Filtering

All short-period stations of YKA are equipped with the same seismometer type recording ground velocity. Consequently, the instrument responses of all stations are the same and a deconvolution of the instrument response function is not necessary.
Despite the good noise conditions at YKA, frequency filtering is essential, especially for smaller events. Several filters have been tested to obtain the best choice between noise reduction and the sharpness of the filtered signals. The different spectral compositions of P and PP were taken into consideration during the selection of the filter. PP travels through the asthenosphere at the reflection point on the upgoing and downgoing path. The asthenosphere is characterized by a small Q-factor and high frequencies are suppressed strongly. Therefore, the PP spectrum contains less high frequencies and is shifted to longer periods.
A causal 4th-order Butterworth band-pass filter with cut-off frequencies of 0.5 Hz and 1.4 Hz was selected. A causal filter was applied to avoid misinterpretation of sidelobes at negative times produced by the acausal filters. Sidelobes might influence the differential travel times used for the computation of the depth of the reflector or might interfere with the underside reflections from shallow discontinuities (e.g. Moho).
Figure 5.1a) shows the results of a causal and an acausal band-pass filter applied to a pulse. The filter described above was used. The wavelet of the acausal filtered trace shows sidelobes several seconds before the original onset. Figure 5.1b) shows the selected filter applied to a seismogram from YKA. The filtered trace (top) shows less noise and sharper onsets of the phases P and PP.

Figure 5.1: a) Effect of causal and acausal filters on a pulse. The filter used was a 4th-order band-pass filter with cut-off frequencies of 0.5 Hz and 1.4 Hz. The acausal filter produces sidelobes at times before the original onset (negative times).
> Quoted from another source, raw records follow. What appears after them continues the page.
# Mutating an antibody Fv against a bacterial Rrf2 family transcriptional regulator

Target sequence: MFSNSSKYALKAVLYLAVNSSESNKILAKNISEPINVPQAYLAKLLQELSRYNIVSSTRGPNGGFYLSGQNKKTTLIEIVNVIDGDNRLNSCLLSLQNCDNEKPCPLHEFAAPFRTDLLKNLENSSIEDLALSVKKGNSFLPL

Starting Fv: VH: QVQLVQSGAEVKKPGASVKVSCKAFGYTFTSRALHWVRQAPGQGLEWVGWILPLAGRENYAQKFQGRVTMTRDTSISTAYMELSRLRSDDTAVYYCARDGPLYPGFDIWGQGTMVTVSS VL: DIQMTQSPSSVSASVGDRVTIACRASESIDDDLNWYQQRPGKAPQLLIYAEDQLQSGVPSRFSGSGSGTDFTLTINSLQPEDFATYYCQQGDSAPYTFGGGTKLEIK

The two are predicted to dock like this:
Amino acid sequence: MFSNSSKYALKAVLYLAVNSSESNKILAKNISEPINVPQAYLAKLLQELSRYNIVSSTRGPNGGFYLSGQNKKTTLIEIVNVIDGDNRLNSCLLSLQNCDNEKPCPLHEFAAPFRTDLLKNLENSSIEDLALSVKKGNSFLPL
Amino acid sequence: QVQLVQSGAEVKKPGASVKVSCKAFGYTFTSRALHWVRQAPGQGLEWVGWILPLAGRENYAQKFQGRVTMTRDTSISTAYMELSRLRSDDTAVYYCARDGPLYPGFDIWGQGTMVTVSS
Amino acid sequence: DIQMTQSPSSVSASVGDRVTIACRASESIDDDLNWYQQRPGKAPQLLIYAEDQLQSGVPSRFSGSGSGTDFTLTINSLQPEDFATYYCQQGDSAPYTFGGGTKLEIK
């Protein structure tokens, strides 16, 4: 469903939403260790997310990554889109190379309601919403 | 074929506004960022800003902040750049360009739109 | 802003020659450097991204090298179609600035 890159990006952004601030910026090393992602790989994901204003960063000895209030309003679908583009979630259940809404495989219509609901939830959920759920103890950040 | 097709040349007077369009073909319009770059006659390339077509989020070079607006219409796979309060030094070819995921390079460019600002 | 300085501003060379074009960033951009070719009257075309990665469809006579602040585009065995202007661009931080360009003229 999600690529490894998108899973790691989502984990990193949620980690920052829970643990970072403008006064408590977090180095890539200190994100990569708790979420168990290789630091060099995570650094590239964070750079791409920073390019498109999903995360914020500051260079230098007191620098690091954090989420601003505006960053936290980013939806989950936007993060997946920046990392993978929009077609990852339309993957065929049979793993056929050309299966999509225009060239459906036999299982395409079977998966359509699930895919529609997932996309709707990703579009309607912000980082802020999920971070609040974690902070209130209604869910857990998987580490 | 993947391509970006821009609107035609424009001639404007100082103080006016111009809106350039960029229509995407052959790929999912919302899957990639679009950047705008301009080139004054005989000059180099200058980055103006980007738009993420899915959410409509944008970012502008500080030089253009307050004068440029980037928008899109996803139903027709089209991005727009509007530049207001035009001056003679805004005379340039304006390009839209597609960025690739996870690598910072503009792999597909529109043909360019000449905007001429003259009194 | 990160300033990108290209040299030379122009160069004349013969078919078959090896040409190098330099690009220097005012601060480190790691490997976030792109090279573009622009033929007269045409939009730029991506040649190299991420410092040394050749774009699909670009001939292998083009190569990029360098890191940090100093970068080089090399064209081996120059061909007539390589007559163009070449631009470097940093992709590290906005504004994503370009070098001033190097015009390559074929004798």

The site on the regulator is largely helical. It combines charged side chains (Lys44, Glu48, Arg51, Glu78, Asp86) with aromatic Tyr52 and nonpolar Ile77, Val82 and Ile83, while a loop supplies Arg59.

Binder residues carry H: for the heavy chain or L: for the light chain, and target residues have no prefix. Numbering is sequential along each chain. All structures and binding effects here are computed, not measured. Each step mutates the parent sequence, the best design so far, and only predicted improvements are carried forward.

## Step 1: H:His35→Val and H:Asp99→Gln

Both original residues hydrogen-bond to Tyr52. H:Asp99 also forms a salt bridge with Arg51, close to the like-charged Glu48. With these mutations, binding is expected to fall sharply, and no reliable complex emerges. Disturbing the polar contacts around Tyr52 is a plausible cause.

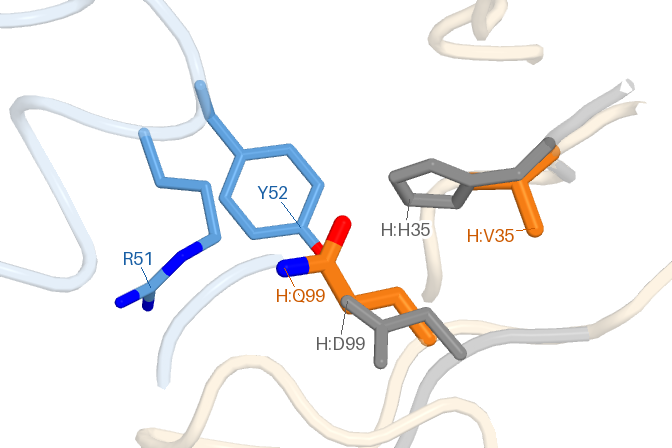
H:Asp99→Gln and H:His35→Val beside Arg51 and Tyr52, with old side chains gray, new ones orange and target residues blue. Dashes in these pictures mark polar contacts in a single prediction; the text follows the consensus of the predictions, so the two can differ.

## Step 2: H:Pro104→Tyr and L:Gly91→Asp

These sidelobes begin $\sim$6 s before the main pulse. The causal filter does not produce these sidelobes.
b) 4th-order band-pass with cut-off frequencies of 0.5 Hz and 1.4 Hz applied to a YKA seismogram. The bottom trace is the unfiltered trace and the top trace is the filtered trace. The P and PP arrivals are marked. The noise reduction is clearly noticeable.

The seismograms were processed to remove the mean values from all traces due to offsets between stations, to remove trends within the traces and to remove spikes. All these effects are produced by instrumental errors and can be removed without changing the information content of the seismograms significantly.
Other methods of processing like restitution and deconvolution have not been applied to the data. The restitution of the data with the instrument-response offers the possibility to use lower frequencies of the signal than with unrestituted data. Restitution does not help for the YKA data to detect P$^d$P. For periods longer than $\sim$3 s, the differential travel times between the stations are too short compared to the period of the waves. The wavelength becomes larger than the array aperture and array processing methods are no longer practicable.
The deconvolution of the traces with the PP- or P-wavelet is used to amplify the amplitudes of phases with similar waveforms. Additionally, the deconvolution can be used to remove the source mechanism from the seismograms to produce stacks of several different events. The deconvolution turned out to be unstable for such short time windows necessary to isolate the P or PP wavelets in short period data.